Arnaldo and Bernardo play a Super Naval Battle. Each has a board $n \times n$. Arnaldo puts boats on his board (at least one but not known how many). Each boat occupies the $n$ houses of a line or a column and the boats they can not overlap or have a common side. Bernardo marks $m$ houses (representing shots) on your board. After Bernardo marked the houses, Arnaldo says which of them correspond to positions occupied by ships. Bernardo wins, and then discovers the positions of all Arnaldo's boats. Determine the lowest value of $m$ for which Bernardo can guarantee his victory.

1990 Spain Mathematical Olympiad, 5

Tags: ratio , geometry , area of a triangle , minimum

On the sides $BC,CA$ and $AB$ of a triangle $ABC$ of area $S$ are taken points $A' ,B' ,C'$ respectively such that $AC' /AB = BA' /BC = CB' /CA = p$, where $0 < p < 1$ is variable. (a) Find the area of triangle $A' B' C'$ in terms of $ p$. (b) Find the value of $p$ which minimizes this area. (c) Find the locus of the intersection point $P$ of the lines through $A' $ and $C'$ parallel to $AB$ and $AC$ respectively.

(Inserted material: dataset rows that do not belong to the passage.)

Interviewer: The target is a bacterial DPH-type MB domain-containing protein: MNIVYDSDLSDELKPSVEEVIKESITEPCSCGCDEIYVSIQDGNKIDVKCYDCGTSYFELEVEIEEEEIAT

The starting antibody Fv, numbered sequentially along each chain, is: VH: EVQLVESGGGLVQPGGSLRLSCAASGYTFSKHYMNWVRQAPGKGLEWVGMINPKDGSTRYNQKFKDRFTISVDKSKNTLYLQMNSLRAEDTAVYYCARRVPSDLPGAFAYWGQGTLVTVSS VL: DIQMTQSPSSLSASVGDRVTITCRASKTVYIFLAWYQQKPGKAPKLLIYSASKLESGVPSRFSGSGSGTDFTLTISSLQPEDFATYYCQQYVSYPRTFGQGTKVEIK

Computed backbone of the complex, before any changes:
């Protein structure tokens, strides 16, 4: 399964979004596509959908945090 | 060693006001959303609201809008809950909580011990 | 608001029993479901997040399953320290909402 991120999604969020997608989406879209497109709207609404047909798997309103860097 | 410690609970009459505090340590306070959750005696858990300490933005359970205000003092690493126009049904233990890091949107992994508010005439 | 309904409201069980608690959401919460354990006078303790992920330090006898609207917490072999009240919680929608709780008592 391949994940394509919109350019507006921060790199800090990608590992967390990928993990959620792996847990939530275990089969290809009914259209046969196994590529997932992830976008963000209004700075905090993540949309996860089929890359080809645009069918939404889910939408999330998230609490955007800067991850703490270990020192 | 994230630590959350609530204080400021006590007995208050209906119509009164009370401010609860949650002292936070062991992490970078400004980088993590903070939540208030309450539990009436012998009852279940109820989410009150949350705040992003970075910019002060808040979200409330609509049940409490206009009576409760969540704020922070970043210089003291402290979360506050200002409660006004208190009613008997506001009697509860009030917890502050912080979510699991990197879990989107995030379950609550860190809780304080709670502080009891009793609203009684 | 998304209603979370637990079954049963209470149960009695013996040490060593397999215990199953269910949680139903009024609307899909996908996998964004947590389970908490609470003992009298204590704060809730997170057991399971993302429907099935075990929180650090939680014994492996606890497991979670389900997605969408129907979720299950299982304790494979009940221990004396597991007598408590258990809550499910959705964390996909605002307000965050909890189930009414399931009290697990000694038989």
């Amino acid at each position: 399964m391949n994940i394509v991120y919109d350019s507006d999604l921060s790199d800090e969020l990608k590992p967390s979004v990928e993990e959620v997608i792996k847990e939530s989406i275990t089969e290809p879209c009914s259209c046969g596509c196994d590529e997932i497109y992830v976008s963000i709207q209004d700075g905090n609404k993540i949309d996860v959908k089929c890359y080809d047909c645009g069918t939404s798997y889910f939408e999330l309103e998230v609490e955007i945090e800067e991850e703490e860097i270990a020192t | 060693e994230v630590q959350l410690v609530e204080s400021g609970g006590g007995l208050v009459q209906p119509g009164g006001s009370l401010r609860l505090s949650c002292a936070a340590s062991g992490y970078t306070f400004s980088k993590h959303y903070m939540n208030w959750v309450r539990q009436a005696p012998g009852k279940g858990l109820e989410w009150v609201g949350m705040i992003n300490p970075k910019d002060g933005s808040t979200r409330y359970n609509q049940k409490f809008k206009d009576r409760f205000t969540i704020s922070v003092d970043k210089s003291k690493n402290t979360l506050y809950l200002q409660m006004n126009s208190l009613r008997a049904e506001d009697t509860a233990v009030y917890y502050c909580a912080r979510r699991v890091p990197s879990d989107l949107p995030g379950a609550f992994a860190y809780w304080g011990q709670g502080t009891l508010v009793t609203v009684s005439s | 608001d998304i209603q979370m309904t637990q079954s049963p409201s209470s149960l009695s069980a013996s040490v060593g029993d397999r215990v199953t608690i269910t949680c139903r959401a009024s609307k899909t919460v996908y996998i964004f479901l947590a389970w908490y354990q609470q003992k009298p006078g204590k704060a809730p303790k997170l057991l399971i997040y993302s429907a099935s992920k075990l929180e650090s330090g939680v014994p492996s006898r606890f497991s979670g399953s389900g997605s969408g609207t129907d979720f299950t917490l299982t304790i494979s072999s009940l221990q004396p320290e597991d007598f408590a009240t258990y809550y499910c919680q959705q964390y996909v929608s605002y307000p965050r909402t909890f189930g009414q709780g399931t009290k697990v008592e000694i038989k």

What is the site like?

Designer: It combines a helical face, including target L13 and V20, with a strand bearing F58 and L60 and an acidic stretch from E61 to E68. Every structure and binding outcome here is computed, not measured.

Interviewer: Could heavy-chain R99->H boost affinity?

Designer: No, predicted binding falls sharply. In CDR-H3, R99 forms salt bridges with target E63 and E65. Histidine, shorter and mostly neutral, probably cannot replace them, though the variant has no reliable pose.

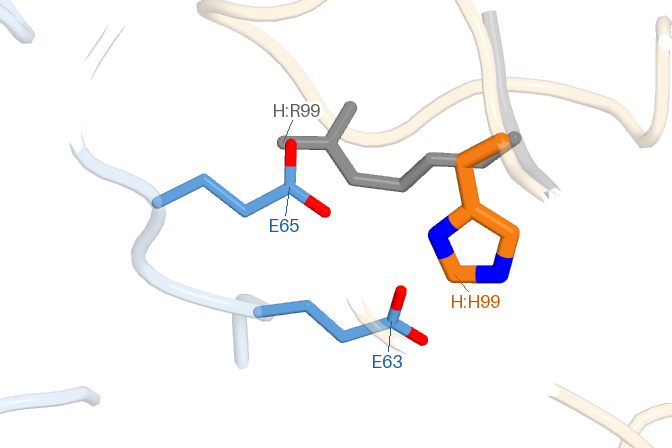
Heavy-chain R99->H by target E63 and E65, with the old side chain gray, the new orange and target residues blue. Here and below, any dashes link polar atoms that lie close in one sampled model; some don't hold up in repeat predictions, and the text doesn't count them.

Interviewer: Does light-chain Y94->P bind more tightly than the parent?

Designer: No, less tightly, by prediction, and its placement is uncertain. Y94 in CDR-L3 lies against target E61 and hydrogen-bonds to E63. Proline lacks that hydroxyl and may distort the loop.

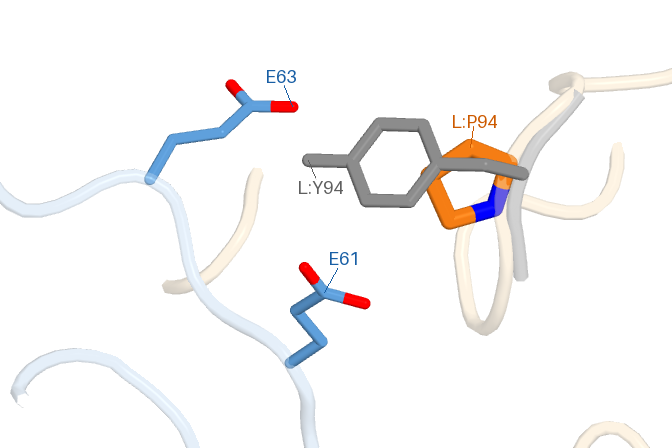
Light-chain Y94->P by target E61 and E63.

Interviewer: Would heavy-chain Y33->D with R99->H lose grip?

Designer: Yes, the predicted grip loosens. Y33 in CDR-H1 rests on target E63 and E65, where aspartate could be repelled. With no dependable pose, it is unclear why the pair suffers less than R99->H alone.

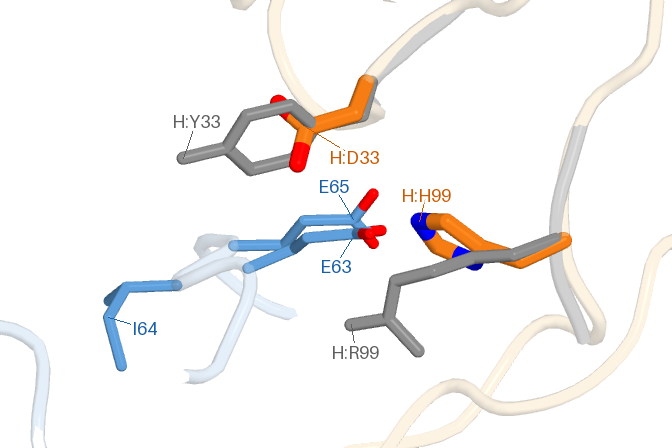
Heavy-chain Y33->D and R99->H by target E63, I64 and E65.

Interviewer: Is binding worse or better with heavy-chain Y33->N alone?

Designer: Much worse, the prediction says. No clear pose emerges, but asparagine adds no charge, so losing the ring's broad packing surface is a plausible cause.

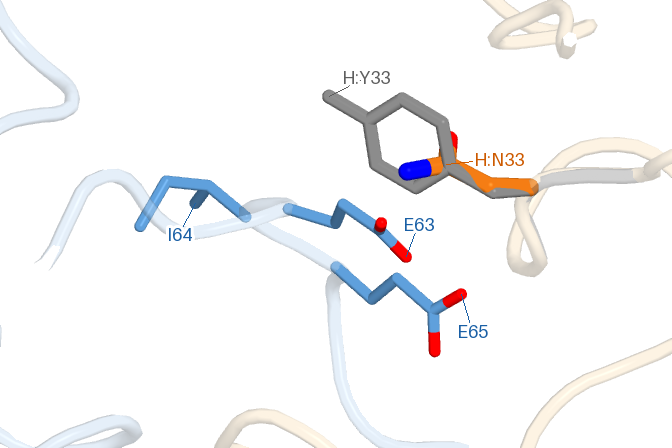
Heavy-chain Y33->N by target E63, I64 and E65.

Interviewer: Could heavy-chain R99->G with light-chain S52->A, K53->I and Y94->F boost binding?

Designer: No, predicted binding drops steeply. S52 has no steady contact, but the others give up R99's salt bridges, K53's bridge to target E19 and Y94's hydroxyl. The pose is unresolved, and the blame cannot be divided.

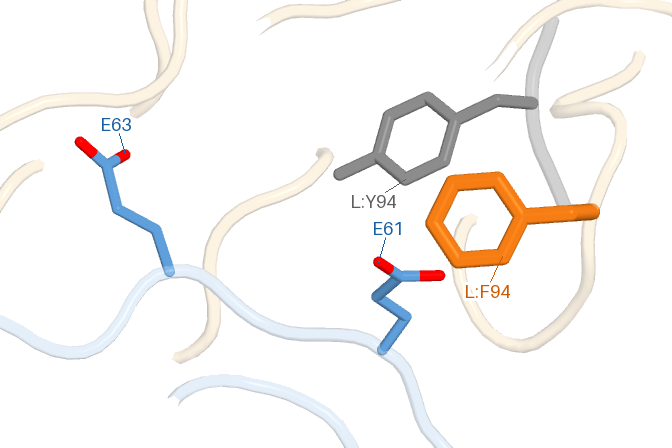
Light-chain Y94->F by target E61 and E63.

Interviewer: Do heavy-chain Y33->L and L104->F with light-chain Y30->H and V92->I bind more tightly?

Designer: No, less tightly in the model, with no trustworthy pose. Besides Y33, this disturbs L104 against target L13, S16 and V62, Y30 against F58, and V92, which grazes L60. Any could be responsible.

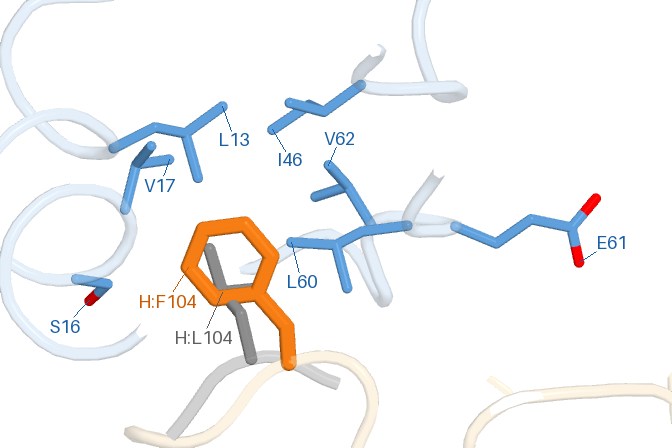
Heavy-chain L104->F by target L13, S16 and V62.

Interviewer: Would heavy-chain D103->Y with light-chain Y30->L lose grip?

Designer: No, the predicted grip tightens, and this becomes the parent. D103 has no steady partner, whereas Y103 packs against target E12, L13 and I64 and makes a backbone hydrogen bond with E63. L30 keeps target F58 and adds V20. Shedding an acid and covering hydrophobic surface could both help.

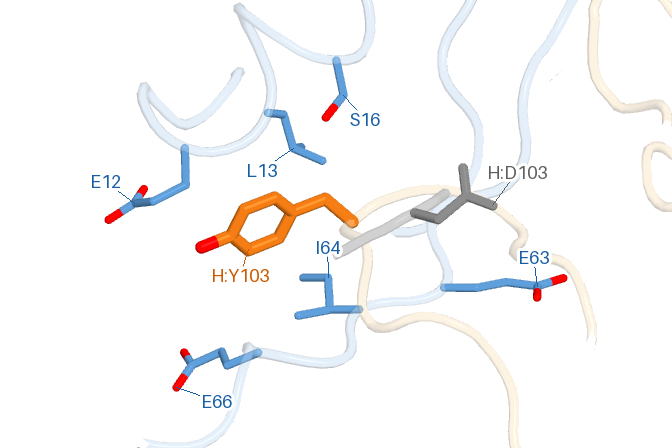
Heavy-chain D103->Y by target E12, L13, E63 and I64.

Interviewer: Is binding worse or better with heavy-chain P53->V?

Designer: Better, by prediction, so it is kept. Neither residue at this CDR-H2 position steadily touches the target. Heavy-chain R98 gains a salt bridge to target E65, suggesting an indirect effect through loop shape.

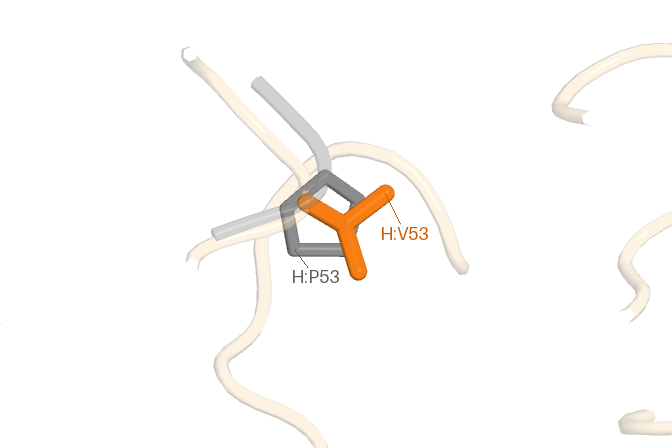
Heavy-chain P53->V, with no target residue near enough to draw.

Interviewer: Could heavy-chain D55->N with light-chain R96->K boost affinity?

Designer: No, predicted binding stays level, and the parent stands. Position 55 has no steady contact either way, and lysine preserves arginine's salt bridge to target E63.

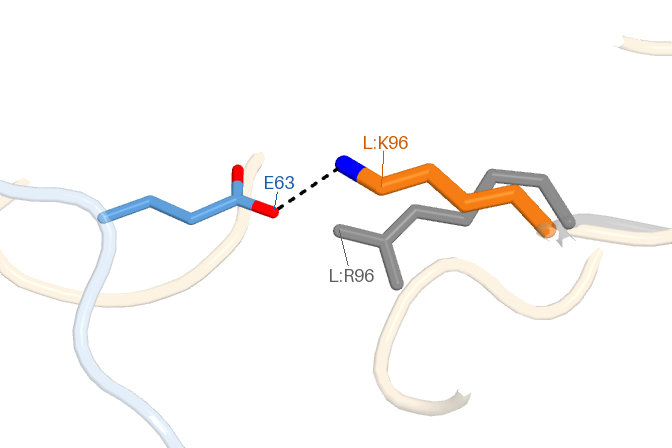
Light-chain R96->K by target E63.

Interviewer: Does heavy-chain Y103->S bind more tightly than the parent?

2021 Regional Olympiad of Mexico Southeast, 3

Tags: minimum , maximum , inequalities

Let $a, b, c$ positive reals such that $a+b+c=1$. Prove that $$\min\{a(1-b),b(1-c),c(1-a)\}\leq \frac{1}{4}$$ $$\max\{a(1-b),b(1-c),c(1-a)\}\geq \frac{2}{9}$$

1967 IMO Longlists, 49

Tags: trigonometry , inequality , trigonometric inequality , minimum

Let $n$ and $k$ be positive integers such that $1 \leq n \leq N+1$, $1 \leq k \leq N+1$. Show that: \[ \min_{n \neq k} |\sin n - \sin k| < \frac{2}{N}. \]

2009 Bosnia And Herzegovina - Regional Olympiad, 2

Tags: system , algebra , minimum , inequalities

Find minimal value of $a \in \mathbb{R}$ such that system $$\sqrt{x-1}+\sqrt{y-1}+\sqrt{z-1}=a-1$$ $$\sqrt{x+1}+\sqrt{y+1}+\sqrt{z+1}=a+1$$ has solution in set of real numbers

2017 Thailand Mathematical Olympiad, 8

Tags: sides of a triangle , minimum , right triangle , inequalities , algebra

Let $a, b, c$ be side lengths of a right triangle. Determine the minimum possible value of $\frac{a^3 + b^3 + c^3}{abc}$.

1972 All Soviet Union Mathematical Olympiad, 172

Tags: minimum , maximum , algebra , inequalities

Let the sum of positive numbers $x_1, x_2, ... , x_n$ be $1$. Let $s$ be the greatest of the numbers $$\left\{\frac{x_1}{1+x_1}, \frac{x_2}{1+x_1+x_2}, ..., \frac{x_n}{1+x_1+...+x_n}\right\}$$ What is the minimal possible $s$? What $x_i $correspond it?